Marlinspike unveiled a hacking technique which intercepts Web traffic and tricks users into giving up passwords and other sensitive information. With the aid of a new tool called SSLstrip, Marlinspike demonstrated how easy it is to trick users into thinking they are on a trusted, secure website.
"People only encounter HTTPS via HTTP, so maybe we can think about starting by attacking HTTP," he said. "Normally, if we're doing man-in-the-middle attacks against SSL, we go straight for SSL, straight after that connection. But if SSL depends on this other protocol, why don't we look at that first?"
Black Hat DC Briefings:
The trick, said Marlinspike, is duplicating a Web environment in which people are comfortable, in which they feel safe.

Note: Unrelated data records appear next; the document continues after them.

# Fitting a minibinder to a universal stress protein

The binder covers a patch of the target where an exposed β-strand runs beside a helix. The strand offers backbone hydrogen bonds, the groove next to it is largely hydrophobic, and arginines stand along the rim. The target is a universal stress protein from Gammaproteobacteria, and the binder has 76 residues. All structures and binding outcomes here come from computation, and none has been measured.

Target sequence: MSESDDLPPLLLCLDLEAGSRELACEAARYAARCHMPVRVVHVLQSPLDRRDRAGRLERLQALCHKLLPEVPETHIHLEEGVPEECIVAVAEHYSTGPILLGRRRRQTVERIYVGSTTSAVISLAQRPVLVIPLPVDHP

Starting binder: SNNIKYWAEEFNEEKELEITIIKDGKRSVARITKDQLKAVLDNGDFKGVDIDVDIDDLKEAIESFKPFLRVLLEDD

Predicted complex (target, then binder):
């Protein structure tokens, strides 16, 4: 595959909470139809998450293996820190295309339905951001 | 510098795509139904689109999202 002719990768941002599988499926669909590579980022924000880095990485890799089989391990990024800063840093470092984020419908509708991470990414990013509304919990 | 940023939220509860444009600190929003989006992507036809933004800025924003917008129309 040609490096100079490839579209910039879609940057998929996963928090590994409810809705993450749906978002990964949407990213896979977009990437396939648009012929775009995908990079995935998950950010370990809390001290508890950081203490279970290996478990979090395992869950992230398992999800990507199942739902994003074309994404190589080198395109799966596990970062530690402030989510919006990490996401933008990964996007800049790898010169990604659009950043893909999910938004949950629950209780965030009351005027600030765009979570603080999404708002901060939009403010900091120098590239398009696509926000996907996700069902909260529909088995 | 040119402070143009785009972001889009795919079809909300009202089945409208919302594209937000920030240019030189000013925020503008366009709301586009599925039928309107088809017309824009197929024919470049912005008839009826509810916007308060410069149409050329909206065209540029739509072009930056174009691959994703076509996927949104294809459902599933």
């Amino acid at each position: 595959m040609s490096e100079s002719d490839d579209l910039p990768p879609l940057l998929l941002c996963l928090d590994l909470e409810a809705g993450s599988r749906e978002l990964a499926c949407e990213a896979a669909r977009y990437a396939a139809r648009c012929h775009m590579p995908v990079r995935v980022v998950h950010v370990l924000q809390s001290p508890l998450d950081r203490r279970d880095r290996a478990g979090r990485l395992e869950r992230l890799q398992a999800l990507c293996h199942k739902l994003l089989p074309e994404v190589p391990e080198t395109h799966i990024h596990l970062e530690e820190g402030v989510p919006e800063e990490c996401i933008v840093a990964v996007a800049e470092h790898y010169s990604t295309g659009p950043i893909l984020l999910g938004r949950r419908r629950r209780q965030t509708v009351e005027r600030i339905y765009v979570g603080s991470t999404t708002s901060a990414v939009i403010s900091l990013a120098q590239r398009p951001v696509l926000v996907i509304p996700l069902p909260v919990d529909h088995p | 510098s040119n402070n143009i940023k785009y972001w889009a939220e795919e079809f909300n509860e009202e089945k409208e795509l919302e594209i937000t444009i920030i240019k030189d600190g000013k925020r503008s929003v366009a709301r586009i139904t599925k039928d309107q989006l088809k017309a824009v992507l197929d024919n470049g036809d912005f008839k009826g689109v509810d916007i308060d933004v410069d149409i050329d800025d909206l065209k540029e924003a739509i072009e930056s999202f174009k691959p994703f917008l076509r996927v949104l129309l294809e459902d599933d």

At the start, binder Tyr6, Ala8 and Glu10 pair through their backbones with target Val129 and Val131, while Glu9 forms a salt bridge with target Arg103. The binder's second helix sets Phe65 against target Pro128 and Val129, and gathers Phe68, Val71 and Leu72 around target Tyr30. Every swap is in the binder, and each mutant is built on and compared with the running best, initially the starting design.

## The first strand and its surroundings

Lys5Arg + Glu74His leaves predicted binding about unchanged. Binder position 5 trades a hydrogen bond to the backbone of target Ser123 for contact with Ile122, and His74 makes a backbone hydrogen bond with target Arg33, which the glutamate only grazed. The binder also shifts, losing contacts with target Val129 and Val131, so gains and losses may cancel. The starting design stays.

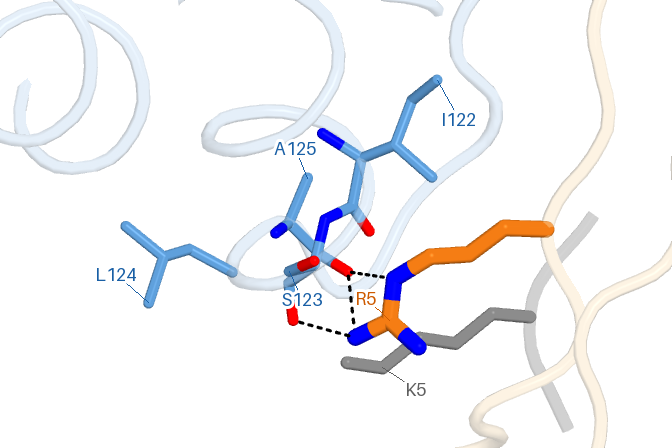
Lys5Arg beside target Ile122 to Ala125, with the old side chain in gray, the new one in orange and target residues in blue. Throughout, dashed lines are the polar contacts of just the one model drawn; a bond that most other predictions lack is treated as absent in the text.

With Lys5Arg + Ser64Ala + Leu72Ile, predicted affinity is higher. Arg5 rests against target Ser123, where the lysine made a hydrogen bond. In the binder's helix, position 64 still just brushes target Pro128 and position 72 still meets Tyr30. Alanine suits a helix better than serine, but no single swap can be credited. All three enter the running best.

Not long ago, he said, websites emphasized what he called positive feedback. You see the ubiquitous padlock icon and perhaps the URL address window turned a reassuring color.
But now, newer browsers like Firefox 3 and IE8 display dire, in-your-face warnings that only the most reckless Web surfer would ignore. So, if you're trying to trick people into inputting their credit card numbers into Web pages they think are secured by SSL --but that you own -- you want them to see a page that looks almost, if not completely normal. Positive feedback is pretty subtle.
"If we trigger negative feedback, we're totally screwed. People only care if it's catastrophic problem: 'Look out!'" he said. "If we fail to trigger positive feedback, maybe it's not so bad. People aren't really keeping an eagle eye out for all those positive indicators."
The basic idea is to intercept Web traffic with a new tool called SSLstrip. The tool switches the hyperlink reference (href) from HTTPS to HTTP and swaps the user to an insecure look-alike page. The server thinks everything is secure, because it is unaware of the exchange between the victim and the client, and the client gets no warning.
You can even add your own padlock icon to improve the user's comfort level.
Once you've got what you want from the victim, SSLstrip can be set to drop out and the user is once again presented with an SSL-protected page after the damage is done.
User names and passwords are particularly desirable targets.
"The real nice thing about passwords is that people reuse their passwords. So, if you get their passwords to one site, you've probably got their passwords to 10 or more sites," Marlinspike said.